Flies Turn in Response to Changing the Angle of Artificially Polarized Light. (A) Polarization switching arena. As in Experiment 1, the fly is suspended between two magnets and free to rotate about its yaw axis while being filmed from below. The glass window has been replaced by a polarization switcher, which can rotate the polarization angle of transmitted light by 90° depending on the voltage applied across it. In both rotating and unrotating states, it does not change other properties (intensity, color, or degree of polarization) of the light. See also Figure S2. Exterior angle of transparent window is roughly the same as in Experiment 1, 58.4°, interior angle is 24.6°. (B) Schematic of the three experimental conditions. Colored bars on right indicate the polarization state of the light at each level. (C) An example trace showing fly heading for 12 minutes in the Polarized condition (panel B, top), during which the polarization was unaltered for six minutes (white background) and rotated by 90° for six minutes (gray background). 0° corresponds to flying parallel to polarization axis. (D) Autocorrelation plot of headings from C. Time axis is the same as panel E. Vertical gray lines depict the lag corresponding to the switching cycle during our experiments. (E-G) Average responses for all flies. Black: trials in which the polarization was switched, sample size N=13 flies; blue: polarization was not switched, N=14; red: polarization switcher active, but diffuser below polarizer, eliminating polarization, N=13. (E) Mean autocorrelations plotted as lines, standard error of the mean in gray. (F) Mean of the flies’ angular speeds after polarization was switched at time t=0. A single average response was determined for each fly by averaging its responses to all 12 switches during the experiment. The mean of these single fly responses are plotted here. Gray background indicates time after switch. (G) Average changes in angular speed. The fly's mean angular speed for 10 seconds before each switch was subtracted from the fly's mean angular speed for 10 seconds after that switch. The mean of these differences for each fly are shown in the boxplots. Boxplots were constructed as in Figure 1F. Lowercase letters above the plot indicate different groups at the p<.01 level as computed by the Bonferroni-corrected one-tailed Mann-Whitney U test.

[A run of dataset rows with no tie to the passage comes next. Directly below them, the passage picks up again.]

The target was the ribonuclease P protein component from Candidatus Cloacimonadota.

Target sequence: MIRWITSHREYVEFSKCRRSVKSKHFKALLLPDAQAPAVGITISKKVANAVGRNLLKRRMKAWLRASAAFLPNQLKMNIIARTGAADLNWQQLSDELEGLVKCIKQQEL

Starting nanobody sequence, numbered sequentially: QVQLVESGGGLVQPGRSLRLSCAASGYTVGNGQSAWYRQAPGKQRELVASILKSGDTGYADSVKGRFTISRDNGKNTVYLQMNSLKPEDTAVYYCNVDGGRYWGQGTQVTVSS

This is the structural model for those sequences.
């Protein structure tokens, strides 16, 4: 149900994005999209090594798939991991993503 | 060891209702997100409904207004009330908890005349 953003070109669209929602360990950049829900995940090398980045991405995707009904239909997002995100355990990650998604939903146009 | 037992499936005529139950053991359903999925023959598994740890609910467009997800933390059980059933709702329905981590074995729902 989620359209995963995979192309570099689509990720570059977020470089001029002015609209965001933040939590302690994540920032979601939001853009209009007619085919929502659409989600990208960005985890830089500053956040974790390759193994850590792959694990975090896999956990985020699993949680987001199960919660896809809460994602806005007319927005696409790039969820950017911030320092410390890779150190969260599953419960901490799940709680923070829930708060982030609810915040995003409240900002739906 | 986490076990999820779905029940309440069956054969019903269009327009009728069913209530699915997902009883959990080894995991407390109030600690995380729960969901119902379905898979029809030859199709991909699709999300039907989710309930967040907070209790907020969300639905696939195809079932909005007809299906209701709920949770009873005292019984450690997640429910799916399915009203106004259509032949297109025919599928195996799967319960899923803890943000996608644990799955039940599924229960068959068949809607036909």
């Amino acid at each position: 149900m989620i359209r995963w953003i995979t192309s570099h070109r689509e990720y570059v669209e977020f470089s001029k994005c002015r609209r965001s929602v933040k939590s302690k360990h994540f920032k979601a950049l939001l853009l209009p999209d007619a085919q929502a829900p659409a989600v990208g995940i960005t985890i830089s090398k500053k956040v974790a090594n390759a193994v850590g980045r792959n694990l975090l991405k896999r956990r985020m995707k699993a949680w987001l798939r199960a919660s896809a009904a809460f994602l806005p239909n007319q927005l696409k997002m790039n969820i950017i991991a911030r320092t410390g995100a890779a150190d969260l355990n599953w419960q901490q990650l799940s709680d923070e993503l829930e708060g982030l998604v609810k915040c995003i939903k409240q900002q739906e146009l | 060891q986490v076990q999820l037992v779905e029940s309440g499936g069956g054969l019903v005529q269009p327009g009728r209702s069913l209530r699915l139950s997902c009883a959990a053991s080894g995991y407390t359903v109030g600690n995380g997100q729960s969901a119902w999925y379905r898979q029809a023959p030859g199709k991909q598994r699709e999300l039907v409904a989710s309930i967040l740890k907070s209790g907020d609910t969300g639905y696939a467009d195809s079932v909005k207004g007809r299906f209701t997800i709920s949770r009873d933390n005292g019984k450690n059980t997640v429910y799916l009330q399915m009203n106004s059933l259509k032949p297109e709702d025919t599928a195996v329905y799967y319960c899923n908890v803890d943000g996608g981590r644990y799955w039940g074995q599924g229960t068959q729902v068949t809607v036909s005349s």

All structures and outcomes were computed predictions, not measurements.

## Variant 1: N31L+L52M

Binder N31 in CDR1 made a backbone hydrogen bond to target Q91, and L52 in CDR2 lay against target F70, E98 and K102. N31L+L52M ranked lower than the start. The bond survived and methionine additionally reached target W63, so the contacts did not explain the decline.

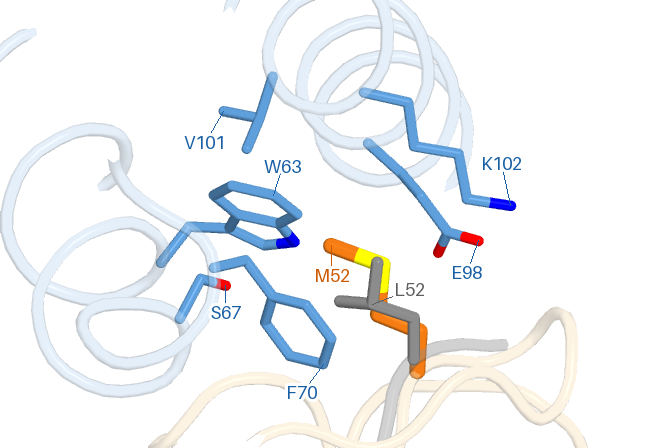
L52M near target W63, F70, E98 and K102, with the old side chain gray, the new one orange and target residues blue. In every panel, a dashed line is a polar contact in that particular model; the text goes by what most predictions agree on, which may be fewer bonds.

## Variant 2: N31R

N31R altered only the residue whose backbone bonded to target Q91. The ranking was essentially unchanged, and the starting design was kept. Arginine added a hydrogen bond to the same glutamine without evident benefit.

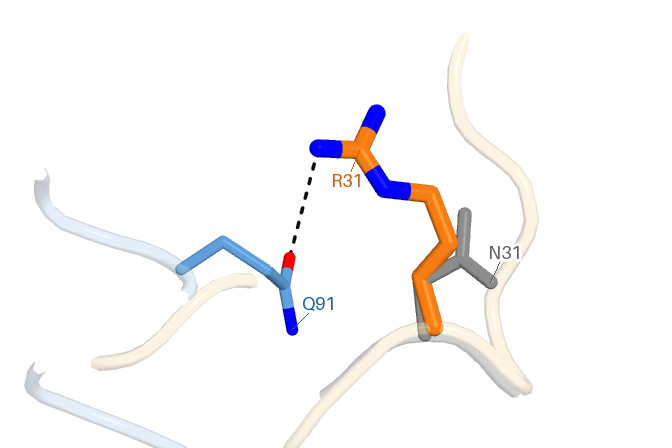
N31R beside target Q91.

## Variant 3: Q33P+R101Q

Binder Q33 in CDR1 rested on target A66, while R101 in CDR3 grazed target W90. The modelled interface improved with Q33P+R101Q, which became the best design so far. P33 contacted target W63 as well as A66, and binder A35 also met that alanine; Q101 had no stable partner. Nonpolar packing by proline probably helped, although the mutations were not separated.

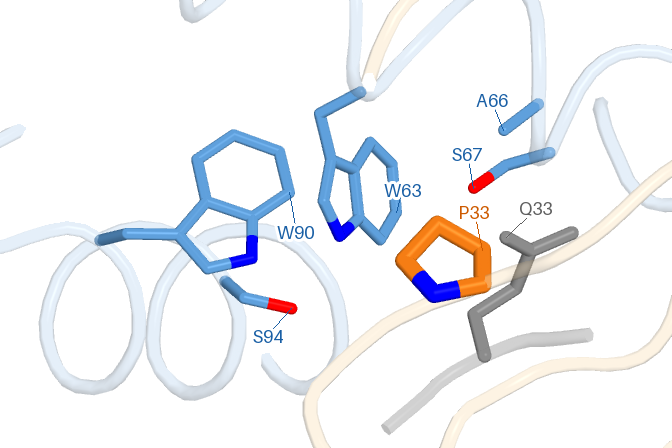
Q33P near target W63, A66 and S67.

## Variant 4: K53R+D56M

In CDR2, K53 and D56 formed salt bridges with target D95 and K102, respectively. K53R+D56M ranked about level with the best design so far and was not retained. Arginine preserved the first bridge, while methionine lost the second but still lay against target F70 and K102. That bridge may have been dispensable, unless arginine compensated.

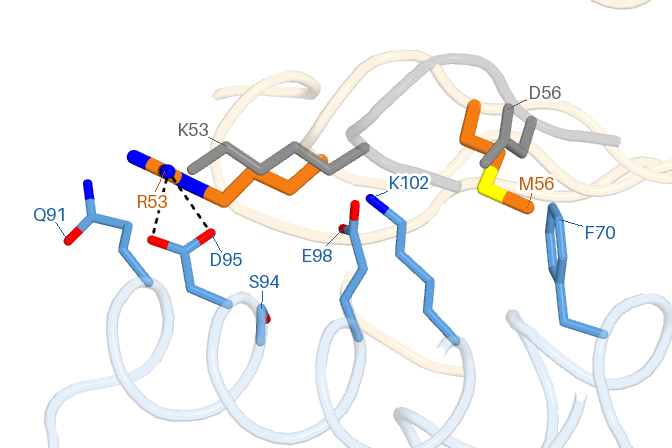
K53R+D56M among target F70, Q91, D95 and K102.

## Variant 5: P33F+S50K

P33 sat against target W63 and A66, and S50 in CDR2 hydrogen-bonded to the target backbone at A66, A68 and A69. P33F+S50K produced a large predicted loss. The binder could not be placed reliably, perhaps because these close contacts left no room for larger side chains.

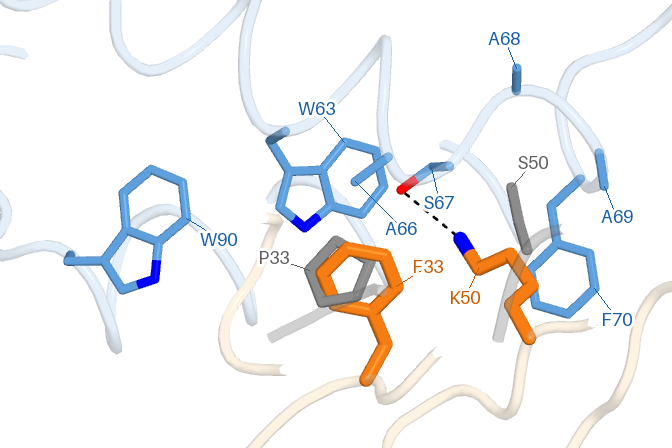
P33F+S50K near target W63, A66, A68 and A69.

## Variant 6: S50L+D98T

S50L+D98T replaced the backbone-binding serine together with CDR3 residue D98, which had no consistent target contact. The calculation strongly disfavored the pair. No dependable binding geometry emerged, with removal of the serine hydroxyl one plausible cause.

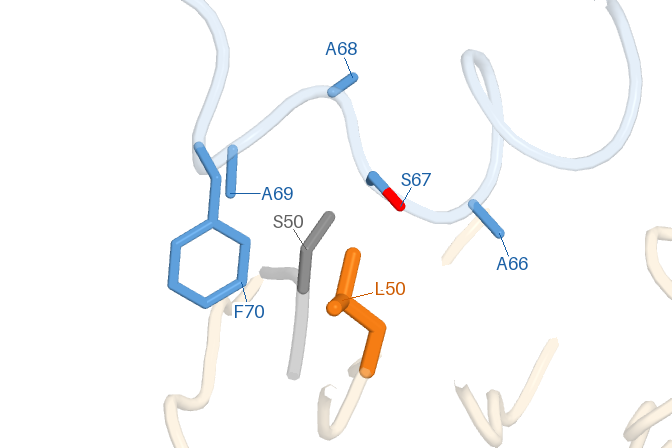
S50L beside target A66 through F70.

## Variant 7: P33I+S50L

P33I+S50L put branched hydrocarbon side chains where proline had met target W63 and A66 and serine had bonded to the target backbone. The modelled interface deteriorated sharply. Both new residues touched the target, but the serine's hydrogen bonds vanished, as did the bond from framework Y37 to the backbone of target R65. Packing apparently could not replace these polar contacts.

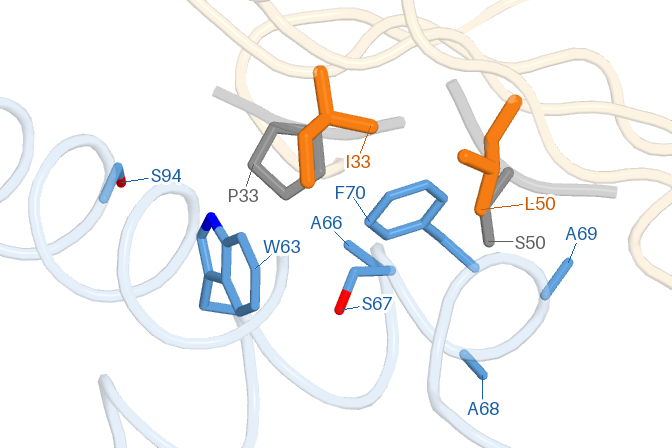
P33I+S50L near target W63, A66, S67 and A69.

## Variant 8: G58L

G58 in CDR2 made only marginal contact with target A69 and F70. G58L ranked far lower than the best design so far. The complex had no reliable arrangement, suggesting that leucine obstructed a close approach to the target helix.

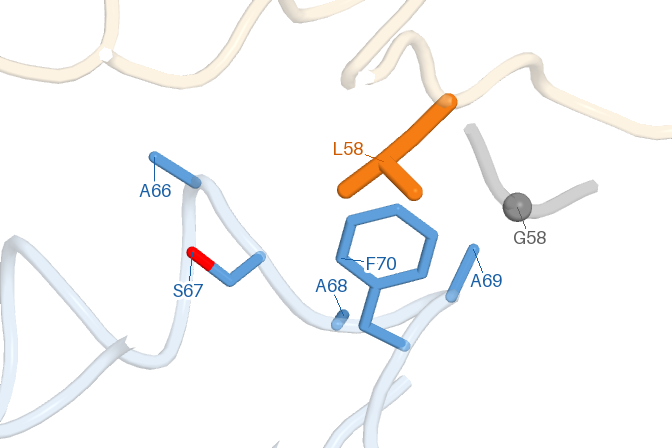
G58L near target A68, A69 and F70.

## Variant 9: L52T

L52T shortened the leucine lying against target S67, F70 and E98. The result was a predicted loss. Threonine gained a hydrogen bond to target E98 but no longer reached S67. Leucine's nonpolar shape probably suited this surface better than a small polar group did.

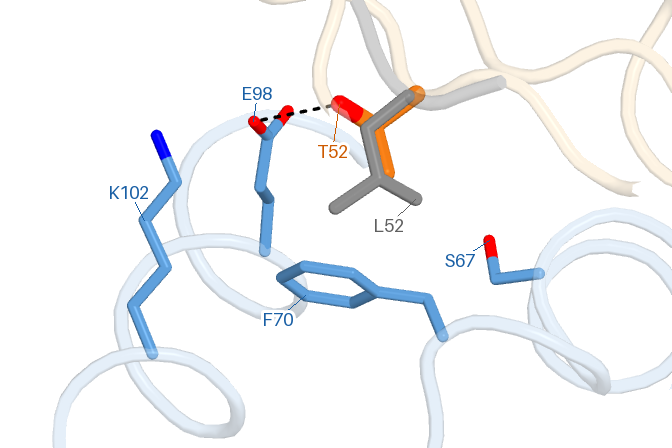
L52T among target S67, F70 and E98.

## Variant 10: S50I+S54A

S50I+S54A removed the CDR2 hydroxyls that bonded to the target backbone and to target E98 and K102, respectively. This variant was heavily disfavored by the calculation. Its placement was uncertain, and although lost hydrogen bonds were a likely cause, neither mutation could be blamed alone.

The influence of the rotation of the polarization angle is also manifest by a change in the angular speed averaged over all flies: immediately following the 90° rotation, the flies’ angular speed increased (Figure 2F), indicating a turning response. By contrast, the averaged response of the flies in both control conditions showed no significant change in angular speed. Note that in these experiments, we would not expect to observe the same change in mean heading that we measured in the first experiment, because for a fly, interpreting the instantaneous shift of polarization by 90° as a clockwise or a counterclockwise rotation are equally valid. We also calculated the mean heading during 10, 6-second segments within each trial and compared these samples between trials for which the polarization was switched or unswitched. Using the Watson test for equal means [22], at the p<.05 level, 6 out of 13 flies showed differences between the trial types when the polarization was switched, as opposed to only 1 out of 14 when the polarization was not switched and 1 out of 13 when the diffuser was below the polarizer so that the incident light was unpolarized.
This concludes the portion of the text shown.